===== Study material
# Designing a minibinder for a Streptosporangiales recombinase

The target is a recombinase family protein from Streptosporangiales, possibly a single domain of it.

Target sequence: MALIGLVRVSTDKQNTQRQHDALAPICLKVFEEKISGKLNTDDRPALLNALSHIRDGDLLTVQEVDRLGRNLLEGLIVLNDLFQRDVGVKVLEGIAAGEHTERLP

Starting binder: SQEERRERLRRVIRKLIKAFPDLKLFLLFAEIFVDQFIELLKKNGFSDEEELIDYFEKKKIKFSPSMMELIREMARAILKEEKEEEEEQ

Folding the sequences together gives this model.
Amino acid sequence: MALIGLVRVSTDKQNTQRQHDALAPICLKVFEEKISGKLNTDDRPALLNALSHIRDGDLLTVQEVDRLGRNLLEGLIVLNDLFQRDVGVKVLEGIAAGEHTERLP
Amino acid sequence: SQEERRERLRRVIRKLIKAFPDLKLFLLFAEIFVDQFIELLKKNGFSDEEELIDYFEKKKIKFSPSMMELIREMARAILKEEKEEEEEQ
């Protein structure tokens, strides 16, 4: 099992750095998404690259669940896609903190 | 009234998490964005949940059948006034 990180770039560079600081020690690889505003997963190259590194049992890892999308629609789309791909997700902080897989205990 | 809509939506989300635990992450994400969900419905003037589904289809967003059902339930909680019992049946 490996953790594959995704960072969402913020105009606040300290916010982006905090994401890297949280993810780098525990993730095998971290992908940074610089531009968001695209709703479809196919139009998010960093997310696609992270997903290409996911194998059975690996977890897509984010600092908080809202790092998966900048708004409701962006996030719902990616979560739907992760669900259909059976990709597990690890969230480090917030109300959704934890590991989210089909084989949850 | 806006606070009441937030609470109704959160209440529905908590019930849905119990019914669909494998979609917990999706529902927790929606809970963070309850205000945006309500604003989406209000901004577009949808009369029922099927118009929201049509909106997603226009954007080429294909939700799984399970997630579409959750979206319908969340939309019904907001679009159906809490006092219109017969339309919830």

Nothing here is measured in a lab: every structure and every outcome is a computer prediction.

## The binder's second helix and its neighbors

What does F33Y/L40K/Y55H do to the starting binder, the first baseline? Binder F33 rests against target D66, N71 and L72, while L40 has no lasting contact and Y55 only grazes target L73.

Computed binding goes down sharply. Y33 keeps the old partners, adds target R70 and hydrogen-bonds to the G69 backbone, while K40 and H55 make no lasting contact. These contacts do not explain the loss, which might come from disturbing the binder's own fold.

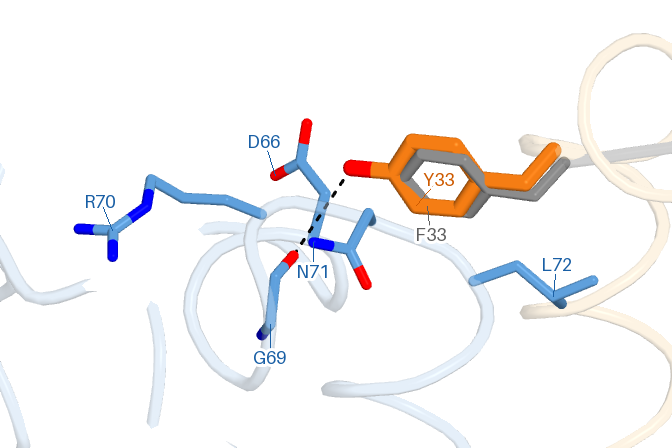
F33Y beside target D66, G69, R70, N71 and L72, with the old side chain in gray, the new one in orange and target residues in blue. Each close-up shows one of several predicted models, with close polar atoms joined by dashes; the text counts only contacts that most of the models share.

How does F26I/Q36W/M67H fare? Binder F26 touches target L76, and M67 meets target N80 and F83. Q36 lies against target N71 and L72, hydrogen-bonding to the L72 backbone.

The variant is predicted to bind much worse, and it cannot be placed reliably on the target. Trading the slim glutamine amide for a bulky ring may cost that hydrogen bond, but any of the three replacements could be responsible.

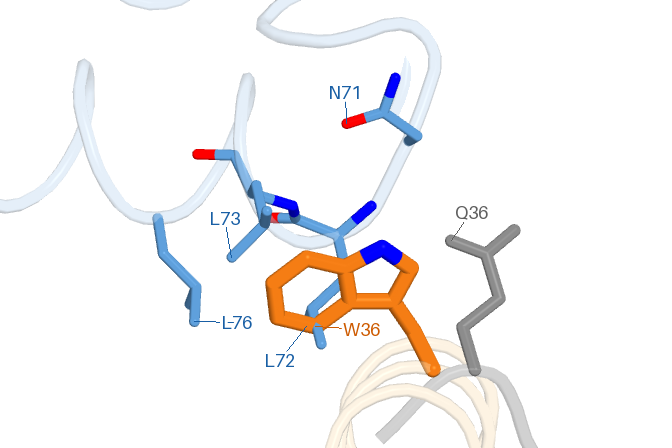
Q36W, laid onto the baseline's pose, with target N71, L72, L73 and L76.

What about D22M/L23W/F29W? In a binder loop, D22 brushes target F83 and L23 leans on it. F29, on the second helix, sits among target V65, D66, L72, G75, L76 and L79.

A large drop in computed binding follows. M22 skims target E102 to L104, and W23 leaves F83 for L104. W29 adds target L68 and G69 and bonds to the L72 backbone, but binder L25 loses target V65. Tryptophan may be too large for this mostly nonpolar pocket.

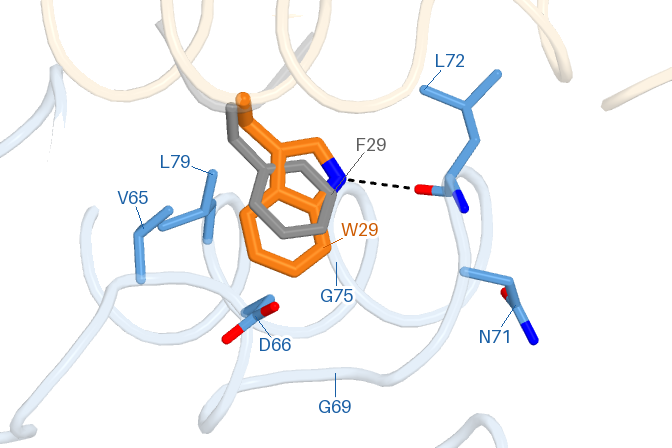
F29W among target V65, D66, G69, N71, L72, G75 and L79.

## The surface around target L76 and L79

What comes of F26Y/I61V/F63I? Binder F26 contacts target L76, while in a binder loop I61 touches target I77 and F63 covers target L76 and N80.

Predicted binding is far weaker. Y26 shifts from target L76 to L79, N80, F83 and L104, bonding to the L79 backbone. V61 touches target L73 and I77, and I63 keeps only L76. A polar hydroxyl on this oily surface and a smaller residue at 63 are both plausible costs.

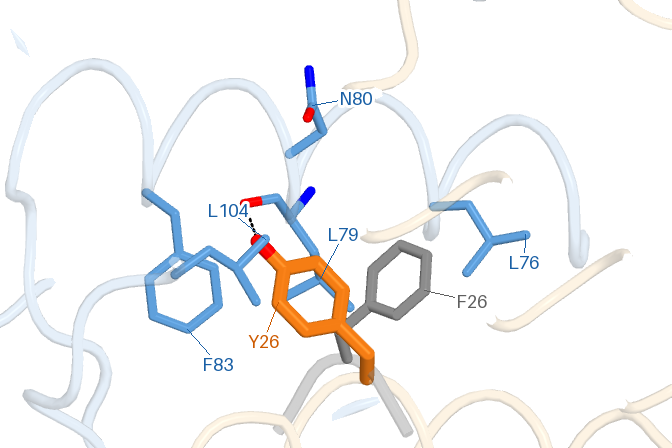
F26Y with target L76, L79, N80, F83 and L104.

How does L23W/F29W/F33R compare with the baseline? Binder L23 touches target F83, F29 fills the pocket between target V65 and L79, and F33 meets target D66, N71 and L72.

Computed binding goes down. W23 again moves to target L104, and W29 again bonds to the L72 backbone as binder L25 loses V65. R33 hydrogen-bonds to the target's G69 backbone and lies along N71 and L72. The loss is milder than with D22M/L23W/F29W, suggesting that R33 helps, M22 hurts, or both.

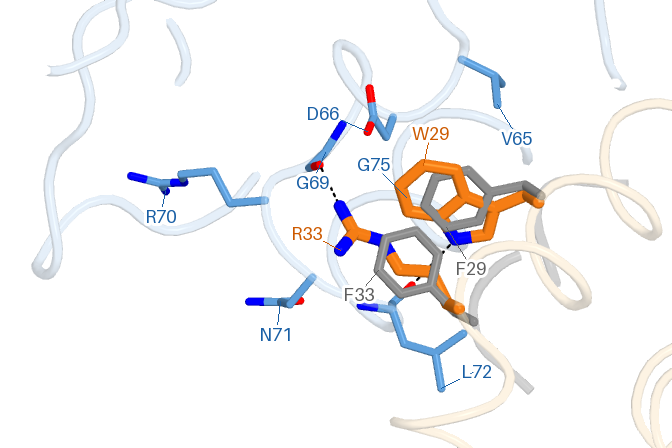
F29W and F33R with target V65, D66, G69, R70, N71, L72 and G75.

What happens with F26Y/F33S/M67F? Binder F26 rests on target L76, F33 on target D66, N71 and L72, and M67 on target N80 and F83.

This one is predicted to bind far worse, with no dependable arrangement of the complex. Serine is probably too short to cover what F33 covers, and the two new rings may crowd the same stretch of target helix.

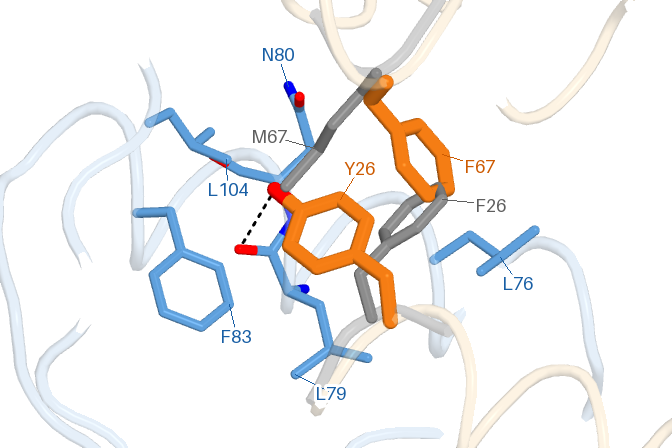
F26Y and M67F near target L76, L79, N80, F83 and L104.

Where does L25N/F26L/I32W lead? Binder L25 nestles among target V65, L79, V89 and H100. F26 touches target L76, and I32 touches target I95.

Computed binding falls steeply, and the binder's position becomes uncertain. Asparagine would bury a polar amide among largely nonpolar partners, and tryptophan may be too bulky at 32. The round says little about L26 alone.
==========
Your task — Working from the data above, extract solely the lines from the one containing "## The binder's" through the one containing "What does F33Y/L40K/Y55H", exactly as they appear, both included.

Response to this task —
## The binder's second helix and its neighbors

What does F33Y/L40K/Y55H do to the starting binder, the first baseline? Binder F33 rests against target D66, N71 and L72, while L40 has no lasting contact and Y55 only grazes target L73.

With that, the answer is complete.